----- Given records

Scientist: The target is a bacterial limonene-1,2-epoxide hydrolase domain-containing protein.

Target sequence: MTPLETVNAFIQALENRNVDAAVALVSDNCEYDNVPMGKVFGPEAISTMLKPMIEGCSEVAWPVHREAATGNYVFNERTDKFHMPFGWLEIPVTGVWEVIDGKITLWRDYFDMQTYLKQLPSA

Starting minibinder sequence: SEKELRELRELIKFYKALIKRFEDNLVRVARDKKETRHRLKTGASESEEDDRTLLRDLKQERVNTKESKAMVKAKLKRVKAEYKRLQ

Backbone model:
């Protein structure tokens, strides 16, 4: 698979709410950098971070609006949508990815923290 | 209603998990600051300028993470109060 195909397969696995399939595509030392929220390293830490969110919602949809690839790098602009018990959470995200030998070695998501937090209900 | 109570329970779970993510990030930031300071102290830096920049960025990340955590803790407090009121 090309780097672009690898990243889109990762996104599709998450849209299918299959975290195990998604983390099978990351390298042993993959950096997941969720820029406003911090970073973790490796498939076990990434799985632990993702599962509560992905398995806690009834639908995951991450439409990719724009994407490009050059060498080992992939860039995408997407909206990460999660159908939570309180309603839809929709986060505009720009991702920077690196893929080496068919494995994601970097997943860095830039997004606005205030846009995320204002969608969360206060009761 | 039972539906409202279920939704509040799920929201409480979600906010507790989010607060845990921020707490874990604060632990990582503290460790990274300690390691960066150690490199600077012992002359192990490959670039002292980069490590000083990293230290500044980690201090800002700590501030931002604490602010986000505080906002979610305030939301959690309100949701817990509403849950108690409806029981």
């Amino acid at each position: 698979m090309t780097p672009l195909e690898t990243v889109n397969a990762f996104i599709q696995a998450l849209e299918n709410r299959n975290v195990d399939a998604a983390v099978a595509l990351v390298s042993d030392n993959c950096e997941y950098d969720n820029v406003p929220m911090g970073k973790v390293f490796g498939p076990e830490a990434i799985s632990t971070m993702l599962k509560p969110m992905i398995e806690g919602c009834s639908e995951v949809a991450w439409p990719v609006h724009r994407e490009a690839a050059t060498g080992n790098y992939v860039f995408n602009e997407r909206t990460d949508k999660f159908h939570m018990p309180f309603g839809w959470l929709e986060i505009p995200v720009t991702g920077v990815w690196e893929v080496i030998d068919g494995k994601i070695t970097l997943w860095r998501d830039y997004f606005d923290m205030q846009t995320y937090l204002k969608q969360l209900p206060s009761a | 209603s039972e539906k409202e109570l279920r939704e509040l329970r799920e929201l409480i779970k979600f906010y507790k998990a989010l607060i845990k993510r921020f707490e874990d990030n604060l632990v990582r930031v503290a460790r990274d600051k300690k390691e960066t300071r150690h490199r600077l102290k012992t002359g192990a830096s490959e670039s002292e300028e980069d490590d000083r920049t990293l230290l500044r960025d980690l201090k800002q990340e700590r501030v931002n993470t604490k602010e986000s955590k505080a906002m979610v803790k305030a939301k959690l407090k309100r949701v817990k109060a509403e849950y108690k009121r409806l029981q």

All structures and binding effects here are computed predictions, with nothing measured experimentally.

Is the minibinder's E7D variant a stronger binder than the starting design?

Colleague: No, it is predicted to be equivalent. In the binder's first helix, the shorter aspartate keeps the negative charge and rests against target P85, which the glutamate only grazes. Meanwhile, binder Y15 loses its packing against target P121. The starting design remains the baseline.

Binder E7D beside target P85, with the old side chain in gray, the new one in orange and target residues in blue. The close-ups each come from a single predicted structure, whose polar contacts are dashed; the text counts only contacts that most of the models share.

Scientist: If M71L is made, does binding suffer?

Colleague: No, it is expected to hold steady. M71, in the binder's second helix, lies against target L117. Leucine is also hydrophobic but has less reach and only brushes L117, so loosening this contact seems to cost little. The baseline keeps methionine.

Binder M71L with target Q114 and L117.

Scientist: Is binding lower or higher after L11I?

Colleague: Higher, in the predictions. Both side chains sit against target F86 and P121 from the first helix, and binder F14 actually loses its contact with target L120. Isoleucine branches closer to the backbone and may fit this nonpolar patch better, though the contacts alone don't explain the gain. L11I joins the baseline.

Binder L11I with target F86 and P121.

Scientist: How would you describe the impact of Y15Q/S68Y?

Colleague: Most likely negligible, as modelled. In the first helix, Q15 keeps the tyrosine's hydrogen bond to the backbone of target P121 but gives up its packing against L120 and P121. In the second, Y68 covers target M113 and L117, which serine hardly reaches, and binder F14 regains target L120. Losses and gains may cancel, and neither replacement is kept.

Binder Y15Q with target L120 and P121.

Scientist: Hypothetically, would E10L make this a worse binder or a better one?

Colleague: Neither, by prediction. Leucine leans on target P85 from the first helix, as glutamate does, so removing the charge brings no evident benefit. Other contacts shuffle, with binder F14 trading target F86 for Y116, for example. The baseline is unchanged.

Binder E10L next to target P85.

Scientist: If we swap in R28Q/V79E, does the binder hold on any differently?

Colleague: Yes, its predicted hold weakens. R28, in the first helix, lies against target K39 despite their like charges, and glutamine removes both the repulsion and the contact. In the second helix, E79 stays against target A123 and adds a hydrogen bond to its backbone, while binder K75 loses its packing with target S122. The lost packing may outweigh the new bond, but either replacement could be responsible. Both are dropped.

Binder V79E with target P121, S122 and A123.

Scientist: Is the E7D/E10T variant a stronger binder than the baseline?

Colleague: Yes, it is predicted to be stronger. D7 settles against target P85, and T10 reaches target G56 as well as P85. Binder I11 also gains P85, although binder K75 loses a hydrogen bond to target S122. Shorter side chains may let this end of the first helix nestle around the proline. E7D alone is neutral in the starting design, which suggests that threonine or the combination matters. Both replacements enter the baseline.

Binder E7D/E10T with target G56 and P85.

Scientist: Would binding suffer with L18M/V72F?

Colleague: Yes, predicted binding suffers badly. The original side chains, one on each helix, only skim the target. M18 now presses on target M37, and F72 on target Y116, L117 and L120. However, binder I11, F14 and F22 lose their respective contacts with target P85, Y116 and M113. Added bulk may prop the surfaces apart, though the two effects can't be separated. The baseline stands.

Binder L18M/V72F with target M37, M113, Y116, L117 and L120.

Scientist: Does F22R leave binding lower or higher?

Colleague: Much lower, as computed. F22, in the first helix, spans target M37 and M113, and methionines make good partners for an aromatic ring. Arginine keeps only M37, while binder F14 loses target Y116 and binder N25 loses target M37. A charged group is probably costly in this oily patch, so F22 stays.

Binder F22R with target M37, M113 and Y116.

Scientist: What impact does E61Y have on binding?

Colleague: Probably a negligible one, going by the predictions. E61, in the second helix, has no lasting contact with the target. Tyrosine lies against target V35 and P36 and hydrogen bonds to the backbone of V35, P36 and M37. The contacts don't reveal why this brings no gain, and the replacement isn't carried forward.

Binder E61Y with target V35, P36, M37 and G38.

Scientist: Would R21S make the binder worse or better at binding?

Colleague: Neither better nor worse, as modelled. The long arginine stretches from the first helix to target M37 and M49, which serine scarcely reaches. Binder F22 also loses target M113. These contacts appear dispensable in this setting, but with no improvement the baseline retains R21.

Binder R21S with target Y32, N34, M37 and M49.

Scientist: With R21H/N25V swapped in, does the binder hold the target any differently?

----------

* _Task details_:
Scan the data above for the string "better" and copy each line where it appears.

* _Your solution_:
Colleague: Higher, in the predictions. Both side chains sit against target F86 and P121 from the first helix, and binder F14 actually loses its contact with target L120. Isoleucine branches closer to the backbone and may fit this nonpolar patch better, though the contacts alone don't explain the gain. L11I joins the baseline.
Scientist: Hypothetically, would E10L make this a worse binder or a better one?
Scientist: Would R21S make the binder worse or better at binding?
Colleague: Neither better nor worse, as modelled. The long arginine stretches from the first helix to target M37 and M49, which serine scarcely reaches. Binder F22 also loses target M113. These contacts appear dispensable in this setting, but with no improvement the baseline retains R21.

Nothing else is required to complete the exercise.